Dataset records
[Start of Attachment]

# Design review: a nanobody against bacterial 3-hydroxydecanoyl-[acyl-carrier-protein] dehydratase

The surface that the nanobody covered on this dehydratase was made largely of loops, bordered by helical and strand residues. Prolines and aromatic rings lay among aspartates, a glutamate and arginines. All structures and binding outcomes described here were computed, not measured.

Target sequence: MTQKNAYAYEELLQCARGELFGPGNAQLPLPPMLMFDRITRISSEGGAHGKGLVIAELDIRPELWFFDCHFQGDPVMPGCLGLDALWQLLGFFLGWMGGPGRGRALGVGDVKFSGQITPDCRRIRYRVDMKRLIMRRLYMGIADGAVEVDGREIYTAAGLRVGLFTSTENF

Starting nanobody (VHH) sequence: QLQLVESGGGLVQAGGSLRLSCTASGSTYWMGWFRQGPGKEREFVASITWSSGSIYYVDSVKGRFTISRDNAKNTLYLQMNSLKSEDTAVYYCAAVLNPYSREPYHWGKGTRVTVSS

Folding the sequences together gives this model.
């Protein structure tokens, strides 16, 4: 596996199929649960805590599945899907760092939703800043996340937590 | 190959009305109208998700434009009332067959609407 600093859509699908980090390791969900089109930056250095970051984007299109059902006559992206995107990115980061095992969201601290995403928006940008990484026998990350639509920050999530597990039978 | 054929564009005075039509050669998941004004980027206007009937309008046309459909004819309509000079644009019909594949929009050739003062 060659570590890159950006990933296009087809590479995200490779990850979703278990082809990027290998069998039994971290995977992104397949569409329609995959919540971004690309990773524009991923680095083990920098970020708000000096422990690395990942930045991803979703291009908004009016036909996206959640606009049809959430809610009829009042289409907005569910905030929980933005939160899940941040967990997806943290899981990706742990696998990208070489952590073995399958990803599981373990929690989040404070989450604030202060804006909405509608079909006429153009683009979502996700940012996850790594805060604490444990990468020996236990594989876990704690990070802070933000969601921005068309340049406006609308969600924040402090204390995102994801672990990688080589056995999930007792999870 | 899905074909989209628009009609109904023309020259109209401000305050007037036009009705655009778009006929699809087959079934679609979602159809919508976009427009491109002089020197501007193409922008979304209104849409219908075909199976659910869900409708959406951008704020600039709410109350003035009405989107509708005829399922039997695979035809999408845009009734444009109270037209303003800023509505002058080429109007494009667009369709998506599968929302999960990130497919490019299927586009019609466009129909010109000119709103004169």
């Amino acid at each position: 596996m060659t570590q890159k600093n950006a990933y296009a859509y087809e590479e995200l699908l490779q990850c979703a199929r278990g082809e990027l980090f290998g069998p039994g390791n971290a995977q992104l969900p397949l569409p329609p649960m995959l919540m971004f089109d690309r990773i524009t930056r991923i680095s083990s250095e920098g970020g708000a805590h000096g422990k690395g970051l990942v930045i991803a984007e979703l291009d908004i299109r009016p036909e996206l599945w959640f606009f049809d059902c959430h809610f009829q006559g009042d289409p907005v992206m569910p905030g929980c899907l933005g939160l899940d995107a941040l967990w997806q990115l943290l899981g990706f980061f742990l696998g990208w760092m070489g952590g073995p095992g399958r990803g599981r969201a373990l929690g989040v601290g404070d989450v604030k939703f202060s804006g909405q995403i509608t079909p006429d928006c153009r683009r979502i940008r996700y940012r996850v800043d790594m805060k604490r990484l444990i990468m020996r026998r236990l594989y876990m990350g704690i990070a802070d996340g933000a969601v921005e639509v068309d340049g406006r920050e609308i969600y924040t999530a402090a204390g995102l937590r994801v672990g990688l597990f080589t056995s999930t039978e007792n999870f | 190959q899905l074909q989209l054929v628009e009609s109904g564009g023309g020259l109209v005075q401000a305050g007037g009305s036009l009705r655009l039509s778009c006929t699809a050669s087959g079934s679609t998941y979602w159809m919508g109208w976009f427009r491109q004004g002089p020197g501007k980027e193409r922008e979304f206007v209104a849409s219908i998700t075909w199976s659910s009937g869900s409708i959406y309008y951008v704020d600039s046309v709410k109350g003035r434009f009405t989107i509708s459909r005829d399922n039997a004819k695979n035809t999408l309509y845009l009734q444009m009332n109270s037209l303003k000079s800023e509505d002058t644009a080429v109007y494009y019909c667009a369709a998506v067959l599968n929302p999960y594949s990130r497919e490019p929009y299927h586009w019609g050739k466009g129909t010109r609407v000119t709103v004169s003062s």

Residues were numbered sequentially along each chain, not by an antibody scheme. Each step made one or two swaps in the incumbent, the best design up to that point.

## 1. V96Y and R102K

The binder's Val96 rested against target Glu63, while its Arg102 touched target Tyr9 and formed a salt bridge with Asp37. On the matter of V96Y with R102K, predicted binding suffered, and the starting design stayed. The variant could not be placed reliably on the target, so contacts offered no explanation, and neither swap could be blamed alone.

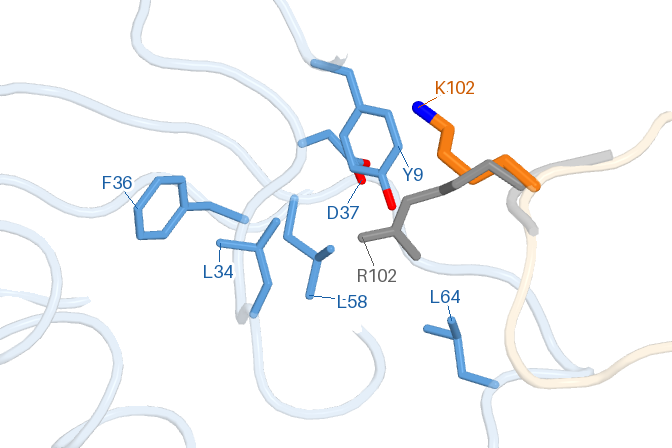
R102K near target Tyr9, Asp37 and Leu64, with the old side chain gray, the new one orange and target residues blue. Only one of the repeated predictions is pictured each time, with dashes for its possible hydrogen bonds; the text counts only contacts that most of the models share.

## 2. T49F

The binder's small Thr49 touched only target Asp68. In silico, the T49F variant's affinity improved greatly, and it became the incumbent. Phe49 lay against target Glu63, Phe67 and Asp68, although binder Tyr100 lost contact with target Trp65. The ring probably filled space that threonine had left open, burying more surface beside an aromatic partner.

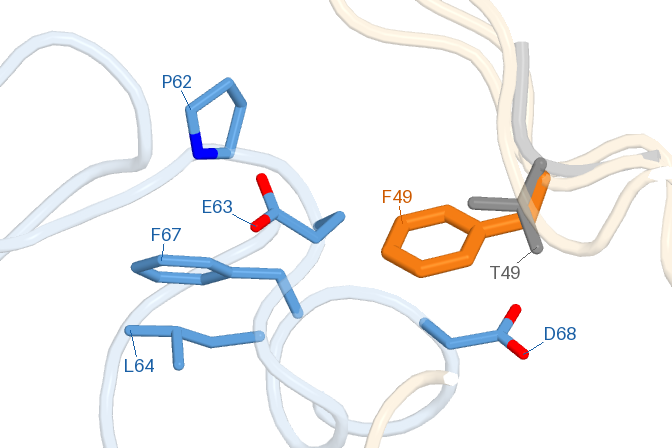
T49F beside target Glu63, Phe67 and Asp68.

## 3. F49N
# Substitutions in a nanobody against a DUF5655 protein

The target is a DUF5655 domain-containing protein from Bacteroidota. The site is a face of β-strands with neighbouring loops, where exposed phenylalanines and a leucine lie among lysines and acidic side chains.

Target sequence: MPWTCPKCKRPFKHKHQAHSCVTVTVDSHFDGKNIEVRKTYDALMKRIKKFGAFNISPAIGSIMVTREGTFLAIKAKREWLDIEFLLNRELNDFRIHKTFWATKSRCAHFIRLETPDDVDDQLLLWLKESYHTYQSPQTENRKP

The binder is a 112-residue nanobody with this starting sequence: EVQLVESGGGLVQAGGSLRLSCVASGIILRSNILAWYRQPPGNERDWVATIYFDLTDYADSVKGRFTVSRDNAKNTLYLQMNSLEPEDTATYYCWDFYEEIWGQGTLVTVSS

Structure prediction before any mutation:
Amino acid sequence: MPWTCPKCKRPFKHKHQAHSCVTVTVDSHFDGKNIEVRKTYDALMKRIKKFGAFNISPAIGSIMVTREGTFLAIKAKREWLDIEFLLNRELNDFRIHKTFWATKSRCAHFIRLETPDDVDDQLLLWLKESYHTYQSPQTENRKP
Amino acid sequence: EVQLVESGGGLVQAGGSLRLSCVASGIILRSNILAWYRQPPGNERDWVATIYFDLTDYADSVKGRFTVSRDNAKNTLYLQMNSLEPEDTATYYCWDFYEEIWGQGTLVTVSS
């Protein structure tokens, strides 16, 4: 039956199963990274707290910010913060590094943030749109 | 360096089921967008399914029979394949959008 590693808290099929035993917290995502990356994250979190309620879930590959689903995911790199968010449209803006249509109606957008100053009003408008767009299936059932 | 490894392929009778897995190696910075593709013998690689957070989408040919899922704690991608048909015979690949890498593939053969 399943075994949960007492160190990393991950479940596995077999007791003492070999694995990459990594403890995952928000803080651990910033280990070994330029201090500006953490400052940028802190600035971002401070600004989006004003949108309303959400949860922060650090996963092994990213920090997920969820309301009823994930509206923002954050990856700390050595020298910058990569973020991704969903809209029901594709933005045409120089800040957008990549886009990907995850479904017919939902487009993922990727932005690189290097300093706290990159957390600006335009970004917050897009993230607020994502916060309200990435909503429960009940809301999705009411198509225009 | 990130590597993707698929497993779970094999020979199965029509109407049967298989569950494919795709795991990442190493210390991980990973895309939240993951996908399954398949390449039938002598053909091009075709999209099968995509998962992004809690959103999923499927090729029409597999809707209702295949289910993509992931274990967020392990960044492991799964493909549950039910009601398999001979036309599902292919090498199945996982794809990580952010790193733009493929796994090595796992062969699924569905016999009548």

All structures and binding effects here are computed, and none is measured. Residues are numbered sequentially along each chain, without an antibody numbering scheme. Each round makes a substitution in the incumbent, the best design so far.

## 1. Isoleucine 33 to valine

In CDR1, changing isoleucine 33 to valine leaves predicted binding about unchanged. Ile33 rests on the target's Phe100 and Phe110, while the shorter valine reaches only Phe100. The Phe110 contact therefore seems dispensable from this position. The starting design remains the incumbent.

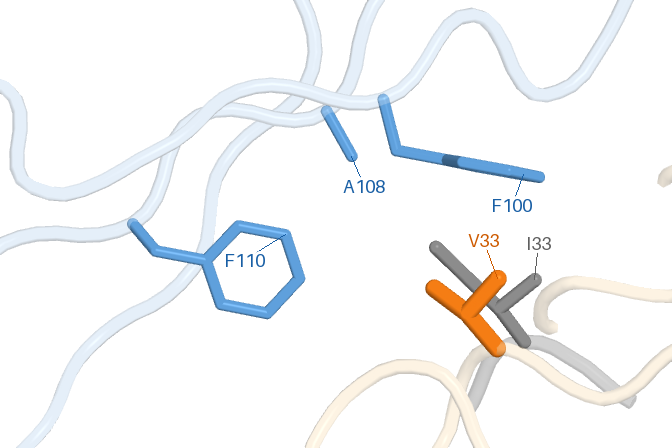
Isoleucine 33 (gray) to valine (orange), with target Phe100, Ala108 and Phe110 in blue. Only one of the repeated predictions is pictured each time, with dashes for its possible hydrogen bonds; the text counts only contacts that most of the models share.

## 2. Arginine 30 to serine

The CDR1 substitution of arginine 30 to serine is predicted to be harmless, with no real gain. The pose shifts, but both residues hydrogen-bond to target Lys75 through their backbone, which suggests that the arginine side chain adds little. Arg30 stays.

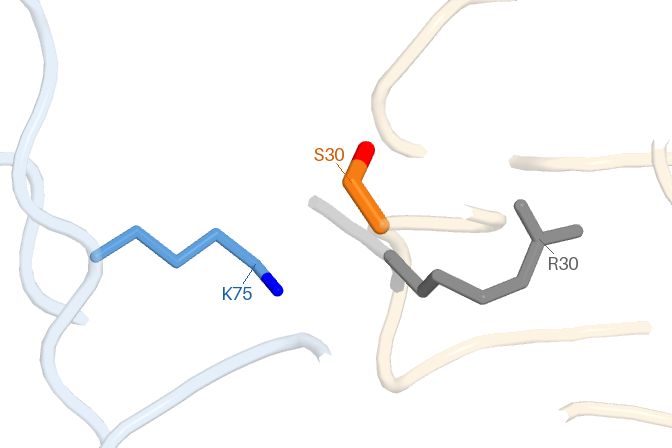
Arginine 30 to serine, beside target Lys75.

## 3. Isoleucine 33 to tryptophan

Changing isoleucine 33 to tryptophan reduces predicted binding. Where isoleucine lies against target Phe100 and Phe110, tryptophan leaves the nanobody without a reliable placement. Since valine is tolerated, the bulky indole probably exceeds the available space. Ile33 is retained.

[End of Attachment]

▶ [Problem to solve]
Where a line above holds the word "serine", copy it.

▶ [Solution]
## 2. Arginine 30 to serine
The CDR1 substitution of arginine 30 to serine is predicted to be harmless, with no real gain. The pose shifts, but both residues hydrogen-bond to target Lys75 through their backbone, which suggests that the arginine side chain adds little. Arg30 stays.
Arginine 30 to serine, beside target Lys75.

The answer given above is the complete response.